「ある素材があって、それに塩胡椒をして上質のオリーヴオイルで焼き、これまた上質のバルサミコ酢をふりかければ大抵のものは美味くなる」とウェブ日記に書いたところ、遠く北アメリカ大陸の真ん中あたりに住む人からメールが届いて、その油と酢の銘柄を教えてくれと言う。料理が好きな、あるいは得意な人であれば、質問をするよりも先ず自分であれこれ試してみるだろう。
ロータリーに並ぶ商店の白い壁が午後の日を照り返すニューデリーの街角に、ひとりの男が立っている。ふくらんだショルダーバッグからは、ガイドブックのたぐいがはみ出している。安心できそうな顔つきの同朋が通りかかるたび、男は手に持った地図の一点を指し「ここに行こうと思ってるんですけど、どうですかね」 と訊いている。小便も出ない暑さの中で、相手から戻る言葉は「行けば分かる、行かなければ何も分からない」 といったあたりがせいぜいだ。
凍った滝に登ろうと、雪の夜道を月に向かって歩いていく。数キロ下の遮断機に阻まれて、一般のクルマは入ってこられない。やがて夜が明け、その滝で救難訓練をしようとする警察の一行が、灰色の特殊車両で我々を追い越していく。ずいぶんと遅れて這うように追いすがってきたクルマは訓練を取材するテレビ局のもので、前輪駆動車にもかかわらず、後輪の片方のみにチェーンを巻いている。それでいてひとたび遭難があれば「無謀な計画、貧弱な装備」 と彼らは囃し立てるに違いない。

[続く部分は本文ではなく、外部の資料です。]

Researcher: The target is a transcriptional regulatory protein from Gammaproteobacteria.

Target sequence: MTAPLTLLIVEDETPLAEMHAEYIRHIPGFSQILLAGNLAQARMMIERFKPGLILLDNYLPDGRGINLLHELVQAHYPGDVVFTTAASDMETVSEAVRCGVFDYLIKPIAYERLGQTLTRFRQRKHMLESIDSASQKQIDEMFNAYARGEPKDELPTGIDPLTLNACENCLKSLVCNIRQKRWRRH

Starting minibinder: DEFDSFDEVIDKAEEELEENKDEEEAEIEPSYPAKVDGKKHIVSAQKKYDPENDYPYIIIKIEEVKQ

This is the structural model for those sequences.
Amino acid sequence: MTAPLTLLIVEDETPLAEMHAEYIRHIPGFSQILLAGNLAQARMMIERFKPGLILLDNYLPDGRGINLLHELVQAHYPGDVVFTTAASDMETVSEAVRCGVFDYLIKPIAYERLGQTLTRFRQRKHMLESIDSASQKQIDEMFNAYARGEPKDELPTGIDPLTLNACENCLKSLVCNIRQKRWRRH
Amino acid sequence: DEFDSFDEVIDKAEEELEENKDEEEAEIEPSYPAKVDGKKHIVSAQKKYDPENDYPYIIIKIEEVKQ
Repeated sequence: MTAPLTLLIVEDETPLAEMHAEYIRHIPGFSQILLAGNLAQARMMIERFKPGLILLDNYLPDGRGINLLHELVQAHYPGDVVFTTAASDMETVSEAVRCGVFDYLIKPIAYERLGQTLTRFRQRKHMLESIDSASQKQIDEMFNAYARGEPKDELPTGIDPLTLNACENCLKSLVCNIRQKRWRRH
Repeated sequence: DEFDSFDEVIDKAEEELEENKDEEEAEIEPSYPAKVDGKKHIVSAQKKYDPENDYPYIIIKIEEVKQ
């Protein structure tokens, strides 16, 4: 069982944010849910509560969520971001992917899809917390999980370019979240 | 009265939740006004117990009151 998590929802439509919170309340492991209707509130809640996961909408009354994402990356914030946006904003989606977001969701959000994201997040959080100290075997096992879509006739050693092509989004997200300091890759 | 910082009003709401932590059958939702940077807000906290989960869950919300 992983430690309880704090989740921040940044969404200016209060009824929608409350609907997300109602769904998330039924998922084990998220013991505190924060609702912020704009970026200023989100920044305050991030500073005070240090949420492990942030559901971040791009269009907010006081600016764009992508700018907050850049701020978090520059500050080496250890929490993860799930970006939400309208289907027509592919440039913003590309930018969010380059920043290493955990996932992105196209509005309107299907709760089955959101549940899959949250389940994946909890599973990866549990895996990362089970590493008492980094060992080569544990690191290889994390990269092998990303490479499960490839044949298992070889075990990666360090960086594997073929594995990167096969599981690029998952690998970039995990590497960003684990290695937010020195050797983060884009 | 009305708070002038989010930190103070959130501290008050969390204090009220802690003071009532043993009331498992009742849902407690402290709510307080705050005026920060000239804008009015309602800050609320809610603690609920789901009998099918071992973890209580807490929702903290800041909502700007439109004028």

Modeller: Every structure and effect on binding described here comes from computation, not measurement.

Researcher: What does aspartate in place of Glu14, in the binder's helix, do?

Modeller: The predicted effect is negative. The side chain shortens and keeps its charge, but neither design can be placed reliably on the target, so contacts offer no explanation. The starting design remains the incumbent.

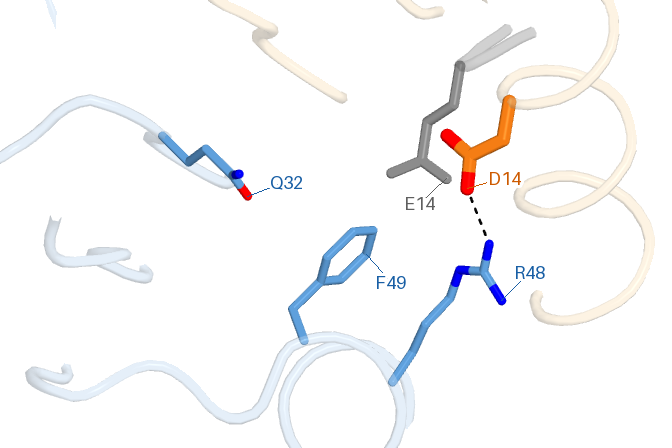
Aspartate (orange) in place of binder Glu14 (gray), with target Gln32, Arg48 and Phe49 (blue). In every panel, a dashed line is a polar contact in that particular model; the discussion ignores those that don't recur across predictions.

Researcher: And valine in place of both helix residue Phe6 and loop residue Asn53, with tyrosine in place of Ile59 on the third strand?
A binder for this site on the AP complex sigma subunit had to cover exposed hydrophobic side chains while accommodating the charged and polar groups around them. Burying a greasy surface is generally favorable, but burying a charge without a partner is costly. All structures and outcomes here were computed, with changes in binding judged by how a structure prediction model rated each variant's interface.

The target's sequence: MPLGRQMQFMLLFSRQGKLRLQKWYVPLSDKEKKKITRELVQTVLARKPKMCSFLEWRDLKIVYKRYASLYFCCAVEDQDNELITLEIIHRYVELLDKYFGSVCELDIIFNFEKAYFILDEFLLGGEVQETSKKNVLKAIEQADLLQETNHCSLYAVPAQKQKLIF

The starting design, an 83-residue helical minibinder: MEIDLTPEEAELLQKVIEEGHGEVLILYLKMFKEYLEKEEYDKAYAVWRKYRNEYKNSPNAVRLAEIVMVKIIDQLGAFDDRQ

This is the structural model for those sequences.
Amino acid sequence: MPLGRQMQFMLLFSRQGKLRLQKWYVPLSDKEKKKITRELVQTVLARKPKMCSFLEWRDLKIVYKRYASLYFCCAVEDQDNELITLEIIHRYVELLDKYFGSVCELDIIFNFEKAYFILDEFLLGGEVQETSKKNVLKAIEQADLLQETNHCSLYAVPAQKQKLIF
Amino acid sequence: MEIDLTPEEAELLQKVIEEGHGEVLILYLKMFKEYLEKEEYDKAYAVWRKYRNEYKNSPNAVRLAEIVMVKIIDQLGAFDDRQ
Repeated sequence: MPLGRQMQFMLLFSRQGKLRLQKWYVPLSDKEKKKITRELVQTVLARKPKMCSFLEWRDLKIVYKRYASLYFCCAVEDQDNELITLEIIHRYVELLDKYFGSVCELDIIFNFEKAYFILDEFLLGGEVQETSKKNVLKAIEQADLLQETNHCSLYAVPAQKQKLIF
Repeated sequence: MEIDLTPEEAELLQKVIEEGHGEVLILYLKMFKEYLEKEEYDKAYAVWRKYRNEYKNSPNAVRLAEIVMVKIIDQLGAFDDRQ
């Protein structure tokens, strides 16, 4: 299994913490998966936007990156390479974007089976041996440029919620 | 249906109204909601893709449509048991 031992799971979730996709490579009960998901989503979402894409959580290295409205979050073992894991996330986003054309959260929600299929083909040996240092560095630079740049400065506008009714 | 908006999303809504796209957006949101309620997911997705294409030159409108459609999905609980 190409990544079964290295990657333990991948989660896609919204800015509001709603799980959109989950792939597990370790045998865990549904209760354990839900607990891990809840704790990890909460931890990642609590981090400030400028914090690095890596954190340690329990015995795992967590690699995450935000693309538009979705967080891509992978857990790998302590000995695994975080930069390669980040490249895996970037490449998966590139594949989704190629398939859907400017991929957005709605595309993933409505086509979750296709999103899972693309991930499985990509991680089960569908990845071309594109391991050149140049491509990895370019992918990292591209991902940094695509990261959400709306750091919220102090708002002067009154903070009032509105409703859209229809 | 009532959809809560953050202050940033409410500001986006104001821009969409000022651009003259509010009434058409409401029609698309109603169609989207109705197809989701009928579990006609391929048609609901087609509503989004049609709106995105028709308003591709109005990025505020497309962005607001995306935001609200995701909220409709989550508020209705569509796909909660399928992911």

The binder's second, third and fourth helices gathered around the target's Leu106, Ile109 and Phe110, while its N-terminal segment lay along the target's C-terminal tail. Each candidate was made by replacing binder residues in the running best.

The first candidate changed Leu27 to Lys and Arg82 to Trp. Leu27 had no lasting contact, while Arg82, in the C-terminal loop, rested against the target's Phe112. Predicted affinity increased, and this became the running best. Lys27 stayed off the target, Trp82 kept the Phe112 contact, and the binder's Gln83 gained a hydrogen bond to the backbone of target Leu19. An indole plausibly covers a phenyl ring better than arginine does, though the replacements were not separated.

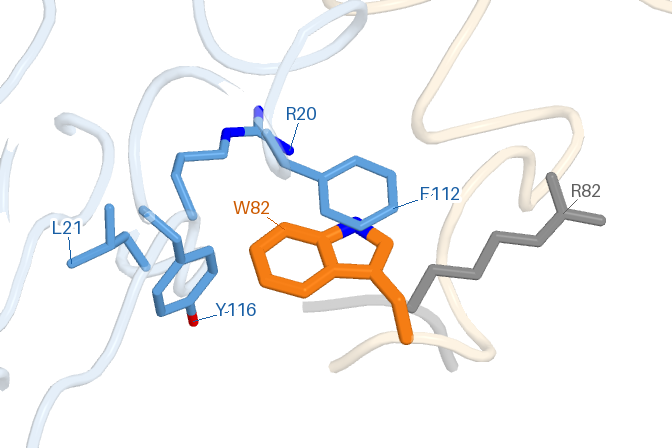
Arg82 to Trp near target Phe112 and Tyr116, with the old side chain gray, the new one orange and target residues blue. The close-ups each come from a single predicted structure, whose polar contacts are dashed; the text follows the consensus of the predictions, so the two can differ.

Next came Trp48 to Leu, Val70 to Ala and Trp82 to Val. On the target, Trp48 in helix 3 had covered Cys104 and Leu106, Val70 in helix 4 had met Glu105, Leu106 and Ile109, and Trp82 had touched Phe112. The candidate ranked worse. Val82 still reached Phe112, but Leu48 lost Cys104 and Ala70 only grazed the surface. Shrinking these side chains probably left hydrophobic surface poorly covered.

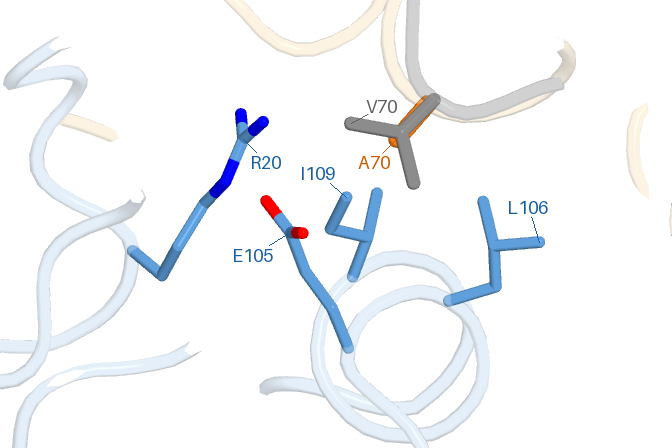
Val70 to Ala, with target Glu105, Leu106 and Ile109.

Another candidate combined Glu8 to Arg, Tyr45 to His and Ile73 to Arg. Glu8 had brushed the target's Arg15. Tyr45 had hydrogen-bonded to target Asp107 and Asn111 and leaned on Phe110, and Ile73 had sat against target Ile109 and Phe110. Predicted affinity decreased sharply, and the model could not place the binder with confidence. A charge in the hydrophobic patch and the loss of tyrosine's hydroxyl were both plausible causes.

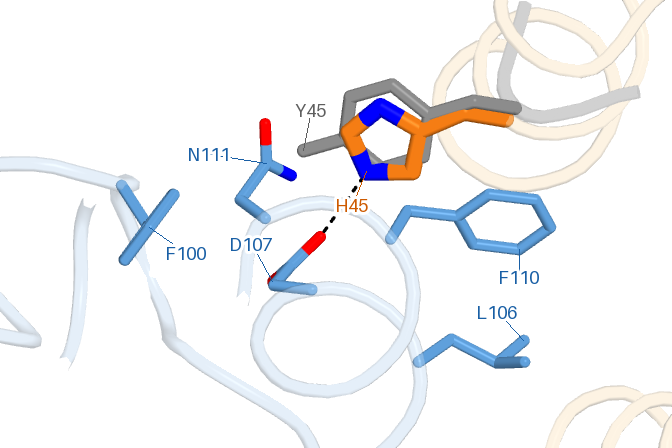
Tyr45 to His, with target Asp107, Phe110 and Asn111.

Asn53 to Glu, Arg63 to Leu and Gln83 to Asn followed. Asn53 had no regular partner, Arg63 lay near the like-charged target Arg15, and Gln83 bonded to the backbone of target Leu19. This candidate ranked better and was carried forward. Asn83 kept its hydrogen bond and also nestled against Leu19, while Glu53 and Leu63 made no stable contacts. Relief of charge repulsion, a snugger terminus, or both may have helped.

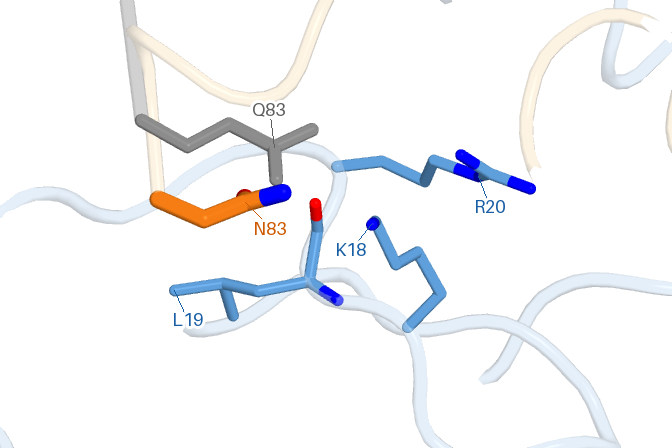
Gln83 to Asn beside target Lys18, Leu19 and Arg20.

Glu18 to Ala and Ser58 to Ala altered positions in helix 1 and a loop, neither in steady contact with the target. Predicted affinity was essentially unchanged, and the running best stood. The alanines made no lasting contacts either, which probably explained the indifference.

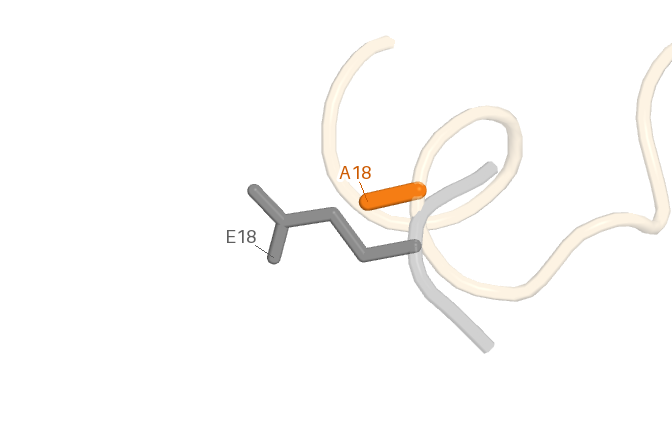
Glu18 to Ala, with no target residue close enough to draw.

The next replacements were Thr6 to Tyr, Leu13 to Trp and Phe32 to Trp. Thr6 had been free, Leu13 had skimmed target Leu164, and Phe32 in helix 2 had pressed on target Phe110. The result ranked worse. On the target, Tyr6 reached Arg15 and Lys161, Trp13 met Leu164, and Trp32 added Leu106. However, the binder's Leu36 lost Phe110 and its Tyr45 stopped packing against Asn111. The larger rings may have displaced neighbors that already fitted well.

「グーグルアースができて以来、旅はつまらなくなった」 と言う人がいる。前輪駆動車の後輪片側にチェーンを巻いて雪道を上がってきた人たちと同じく、使い古された文体でものを話す人だ。
準備不足は褒められない。しかし準備のしすぎもつまらない。旅がつまらなくなったとすれば、それは "Google Earth" の誕生より160年以上も遡った、トーマス・クックの時代に始まったことではないか。準備についてのちょうど良さを知りたければ、谷口正彦の「冒険準備学入門」 は必読の書である。